One group didn’t get half a loaf, however. They didn’t even get crumbs, emphasis mine:

The bipartisan agreement includes about $300 billion in funding for small businesses through the Paycheck Protection Program, aides said. It also includes $40 billion to assist hard-hit transit agencies and rental assistance funding for those facing eviction, as well as about $50 billion in health care, including to help with vaccine distribution and testing and tracing of the coronavirus. The effort was expected to leave out a second round of $1,200 stimulus checks, as a way to bring down its overall price tag, though that measure is supported by both Trump and Pelosi.

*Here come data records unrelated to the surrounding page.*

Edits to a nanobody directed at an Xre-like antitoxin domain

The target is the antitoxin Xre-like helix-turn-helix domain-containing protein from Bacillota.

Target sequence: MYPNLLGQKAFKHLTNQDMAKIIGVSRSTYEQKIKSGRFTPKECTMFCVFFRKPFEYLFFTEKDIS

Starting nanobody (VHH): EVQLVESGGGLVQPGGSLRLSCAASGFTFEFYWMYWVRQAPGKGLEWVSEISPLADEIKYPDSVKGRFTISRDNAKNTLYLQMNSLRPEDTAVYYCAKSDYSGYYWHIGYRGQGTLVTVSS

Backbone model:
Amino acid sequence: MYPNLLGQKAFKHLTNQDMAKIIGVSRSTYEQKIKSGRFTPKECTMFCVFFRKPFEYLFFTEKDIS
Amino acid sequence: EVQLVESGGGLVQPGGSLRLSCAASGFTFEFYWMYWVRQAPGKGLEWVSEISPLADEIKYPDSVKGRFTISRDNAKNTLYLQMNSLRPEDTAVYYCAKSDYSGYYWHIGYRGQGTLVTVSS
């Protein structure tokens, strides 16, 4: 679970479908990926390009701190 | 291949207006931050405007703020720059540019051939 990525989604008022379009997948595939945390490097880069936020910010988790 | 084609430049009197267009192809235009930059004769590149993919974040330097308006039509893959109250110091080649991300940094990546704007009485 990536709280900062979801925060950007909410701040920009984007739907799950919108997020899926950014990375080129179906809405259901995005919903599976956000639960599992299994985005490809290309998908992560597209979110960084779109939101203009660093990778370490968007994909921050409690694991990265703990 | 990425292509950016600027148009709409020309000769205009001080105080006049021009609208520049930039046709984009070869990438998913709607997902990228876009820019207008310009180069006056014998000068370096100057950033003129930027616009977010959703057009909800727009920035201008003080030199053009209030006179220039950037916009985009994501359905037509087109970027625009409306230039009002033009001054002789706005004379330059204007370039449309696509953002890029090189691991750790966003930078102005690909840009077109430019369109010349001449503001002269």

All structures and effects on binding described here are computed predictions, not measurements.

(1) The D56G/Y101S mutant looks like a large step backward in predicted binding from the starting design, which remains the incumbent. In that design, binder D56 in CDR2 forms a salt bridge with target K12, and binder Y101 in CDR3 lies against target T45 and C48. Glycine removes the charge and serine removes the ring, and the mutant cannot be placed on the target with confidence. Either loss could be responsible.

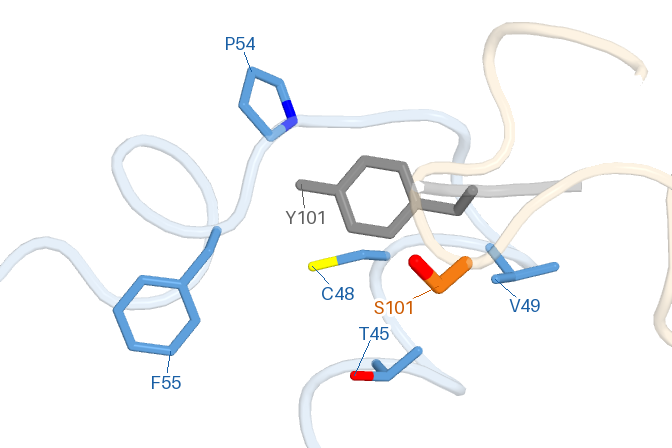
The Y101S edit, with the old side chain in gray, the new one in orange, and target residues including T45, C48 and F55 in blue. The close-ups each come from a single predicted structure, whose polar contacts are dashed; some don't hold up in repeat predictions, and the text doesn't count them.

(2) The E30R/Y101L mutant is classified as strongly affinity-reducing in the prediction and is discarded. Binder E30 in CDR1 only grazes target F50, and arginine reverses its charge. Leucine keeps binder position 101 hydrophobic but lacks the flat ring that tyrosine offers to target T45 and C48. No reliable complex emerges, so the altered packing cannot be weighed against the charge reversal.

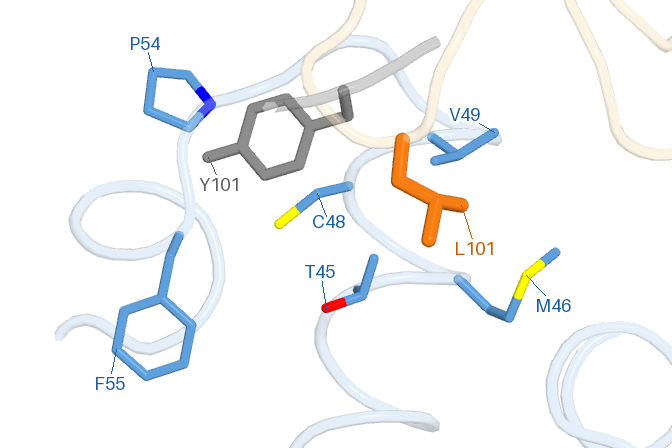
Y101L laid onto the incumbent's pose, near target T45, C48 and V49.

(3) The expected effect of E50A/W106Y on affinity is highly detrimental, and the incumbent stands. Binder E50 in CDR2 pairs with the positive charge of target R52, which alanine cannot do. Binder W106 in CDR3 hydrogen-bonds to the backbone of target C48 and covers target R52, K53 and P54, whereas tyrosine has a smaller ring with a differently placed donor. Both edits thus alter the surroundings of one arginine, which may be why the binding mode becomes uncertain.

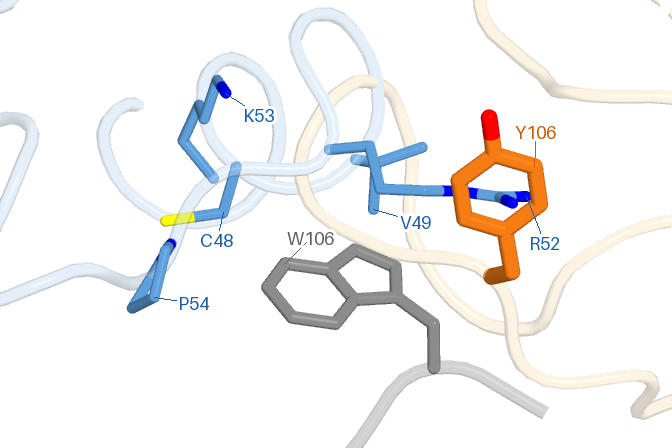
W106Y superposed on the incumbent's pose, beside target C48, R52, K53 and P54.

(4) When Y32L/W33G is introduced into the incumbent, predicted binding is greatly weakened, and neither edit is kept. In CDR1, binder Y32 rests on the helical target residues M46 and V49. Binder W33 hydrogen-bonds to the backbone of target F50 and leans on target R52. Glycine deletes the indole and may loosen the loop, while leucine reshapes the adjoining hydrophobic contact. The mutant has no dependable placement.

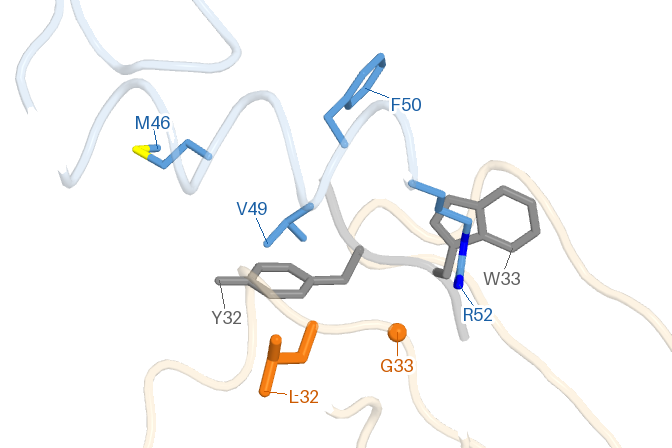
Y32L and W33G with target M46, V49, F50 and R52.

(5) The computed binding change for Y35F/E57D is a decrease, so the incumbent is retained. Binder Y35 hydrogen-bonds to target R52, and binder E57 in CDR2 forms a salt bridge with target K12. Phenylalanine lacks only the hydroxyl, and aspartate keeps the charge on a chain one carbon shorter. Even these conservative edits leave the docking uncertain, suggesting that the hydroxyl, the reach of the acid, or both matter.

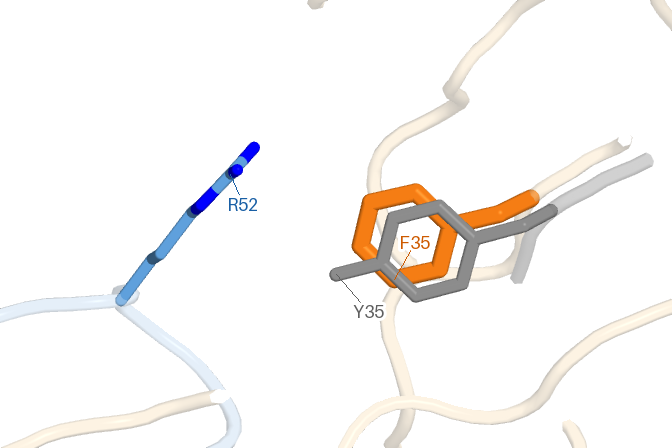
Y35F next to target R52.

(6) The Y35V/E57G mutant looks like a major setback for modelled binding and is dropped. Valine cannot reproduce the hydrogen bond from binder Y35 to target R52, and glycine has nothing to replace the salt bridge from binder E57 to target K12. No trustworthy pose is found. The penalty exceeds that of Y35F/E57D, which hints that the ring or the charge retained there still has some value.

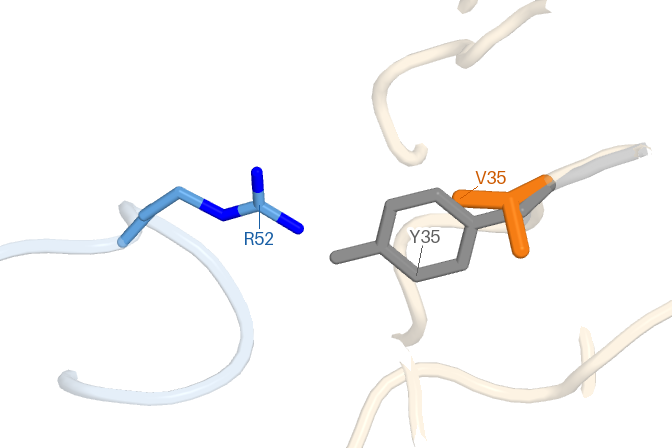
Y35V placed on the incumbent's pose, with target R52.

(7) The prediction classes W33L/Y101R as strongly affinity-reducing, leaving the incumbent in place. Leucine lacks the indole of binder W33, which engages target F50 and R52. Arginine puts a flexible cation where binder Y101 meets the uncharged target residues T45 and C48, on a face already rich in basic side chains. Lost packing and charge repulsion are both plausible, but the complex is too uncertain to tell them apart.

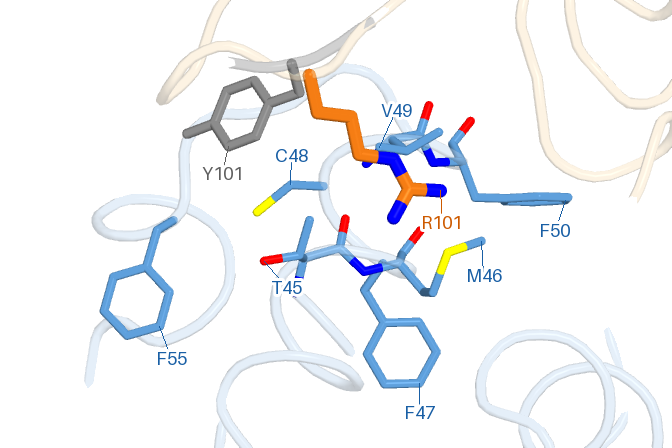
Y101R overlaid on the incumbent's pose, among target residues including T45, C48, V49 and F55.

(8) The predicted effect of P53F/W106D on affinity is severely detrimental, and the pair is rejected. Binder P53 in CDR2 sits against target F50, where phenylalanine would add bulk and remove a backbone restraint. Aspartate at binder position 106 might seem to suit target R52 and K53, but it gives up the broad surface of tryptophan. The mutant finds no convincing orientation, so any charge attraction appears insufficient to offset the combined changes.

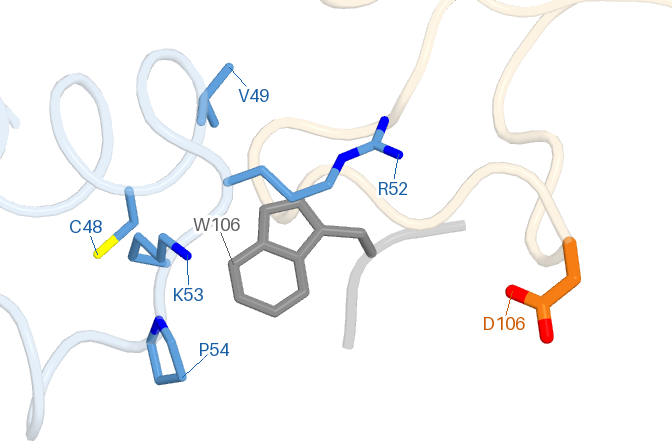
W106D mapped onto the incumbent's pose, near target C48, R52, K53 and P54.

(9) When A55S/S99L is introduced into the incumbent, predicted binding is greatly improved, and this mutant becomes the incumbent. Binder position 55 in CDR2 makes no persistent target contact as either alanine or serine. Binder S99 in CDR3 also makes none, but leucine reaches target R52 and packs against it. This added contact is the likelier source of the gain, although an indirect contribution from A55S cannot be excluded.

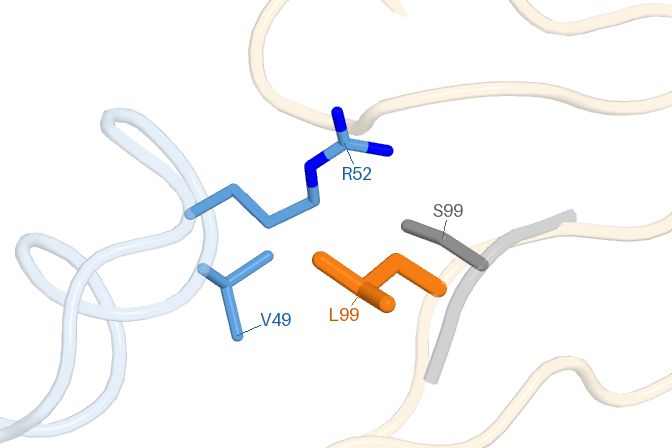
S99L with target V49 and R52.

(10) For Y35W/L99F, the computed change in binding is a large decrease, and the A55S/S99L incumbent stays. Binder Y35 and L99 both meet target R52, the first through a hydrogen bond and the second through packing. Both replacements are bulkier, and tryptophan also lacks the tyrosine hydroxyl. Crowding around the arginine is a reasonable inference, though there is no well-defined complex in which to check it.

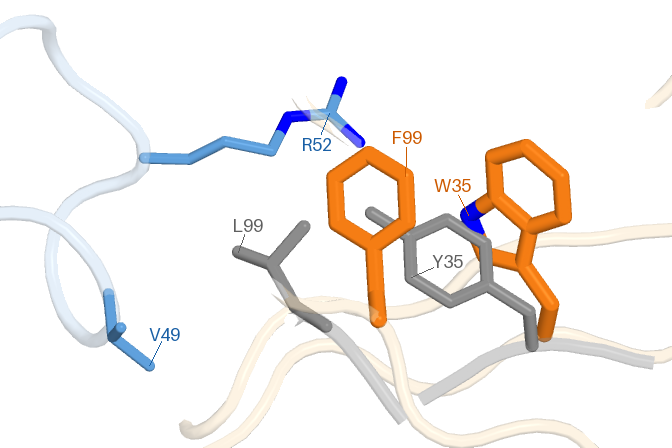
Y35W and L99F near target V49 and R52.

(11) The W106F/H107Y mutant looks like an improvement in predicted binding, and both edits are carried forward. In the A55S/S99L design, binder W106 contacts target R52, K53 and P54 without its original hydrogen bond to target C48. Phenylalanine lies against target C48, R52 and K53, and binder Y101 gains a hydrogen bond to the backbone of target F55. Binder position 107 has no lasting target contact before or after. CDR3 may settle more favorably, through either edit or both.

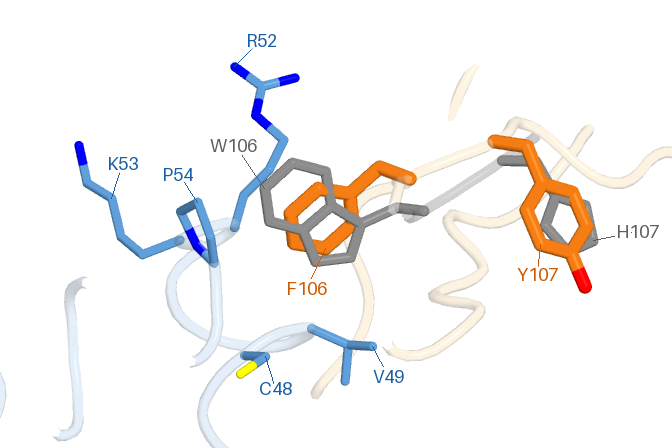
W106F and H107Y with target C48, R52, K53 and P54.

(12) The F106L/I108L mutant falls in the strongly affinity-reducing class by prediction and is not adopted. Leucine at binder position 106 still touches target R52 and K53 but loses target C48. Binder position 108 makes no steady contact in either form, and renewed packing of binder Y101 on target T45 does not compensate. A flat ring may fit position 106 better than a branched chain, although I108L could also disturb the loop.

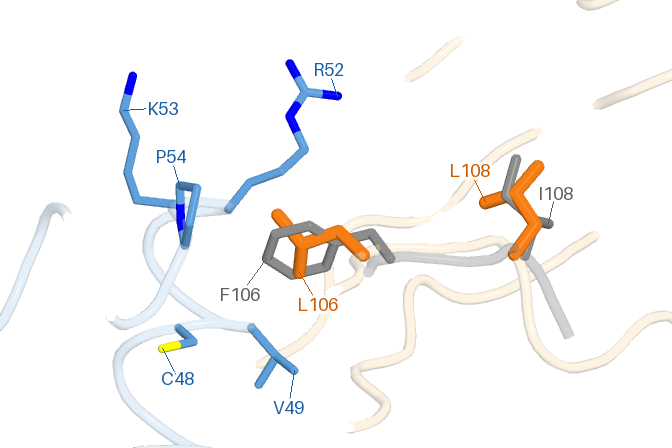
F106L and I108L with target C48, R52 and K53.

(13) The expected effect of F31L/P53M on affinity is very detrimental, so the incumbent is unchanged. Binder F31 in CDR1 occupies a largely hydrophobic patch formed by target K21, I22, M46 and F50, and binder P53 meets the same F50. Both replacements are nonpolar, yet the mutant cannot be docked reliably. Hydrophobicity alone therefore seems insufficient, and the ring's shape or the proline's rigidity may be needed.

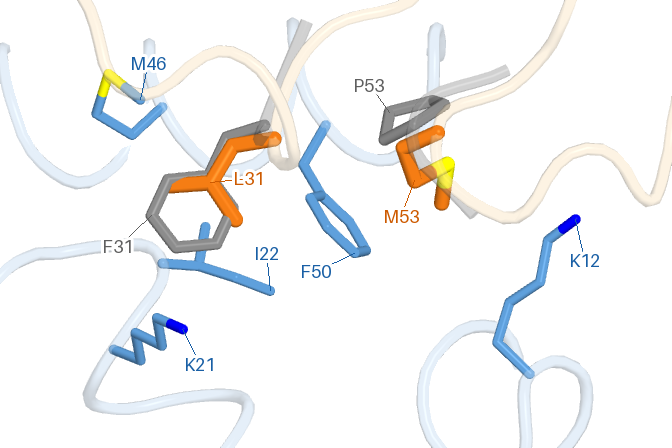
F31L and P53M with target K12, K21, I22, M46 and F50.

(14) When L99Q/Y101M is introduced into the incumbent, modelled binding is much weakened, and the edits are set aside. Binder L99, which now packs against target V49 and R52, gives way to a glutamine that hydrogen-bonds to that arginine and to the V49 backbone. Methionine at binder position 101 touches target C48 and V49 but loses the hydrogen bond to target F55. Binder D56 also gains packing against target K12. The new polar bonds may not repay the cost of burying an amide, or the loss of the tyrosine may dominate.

This is the problem with centrists, or more accurately, with lawmakers that fall in love with either numbers or dealmaking. Voters whose livelihoods have been curtailed or eliminated altogether want that direct relief. A package that ignores them while putting cash into the hands of “hard-hit transit agencies” will be a political disaster, something that Nancy Pelosi and Donald Trump are smart enough to know.

It’s also pennywise and pound foolish. The second round of stimulus would cost around $500 billion, so it’s not chump change, but it shouldn’t be a dealbreaker. It would put the overall package cost at $1.4 trillion, which is just about the middle ground between the two sides now. Furthermore, there’s significant justification for this kind of stimulus/relief. Savings levels and disposable income have been dropping for months, and in a consumer-activity-oriented economy, that spells disaster. A second round of direct stimulus is warranted to give consumers a bit more confidence heading into a new round of COVID-19 commerce restrictions.

It’s a decent enough first try. But if this is the kind of thinking that the new Centrist Utopia will have on display for the next two years, don’t get your hopes up for an end to gridlock and disappointment.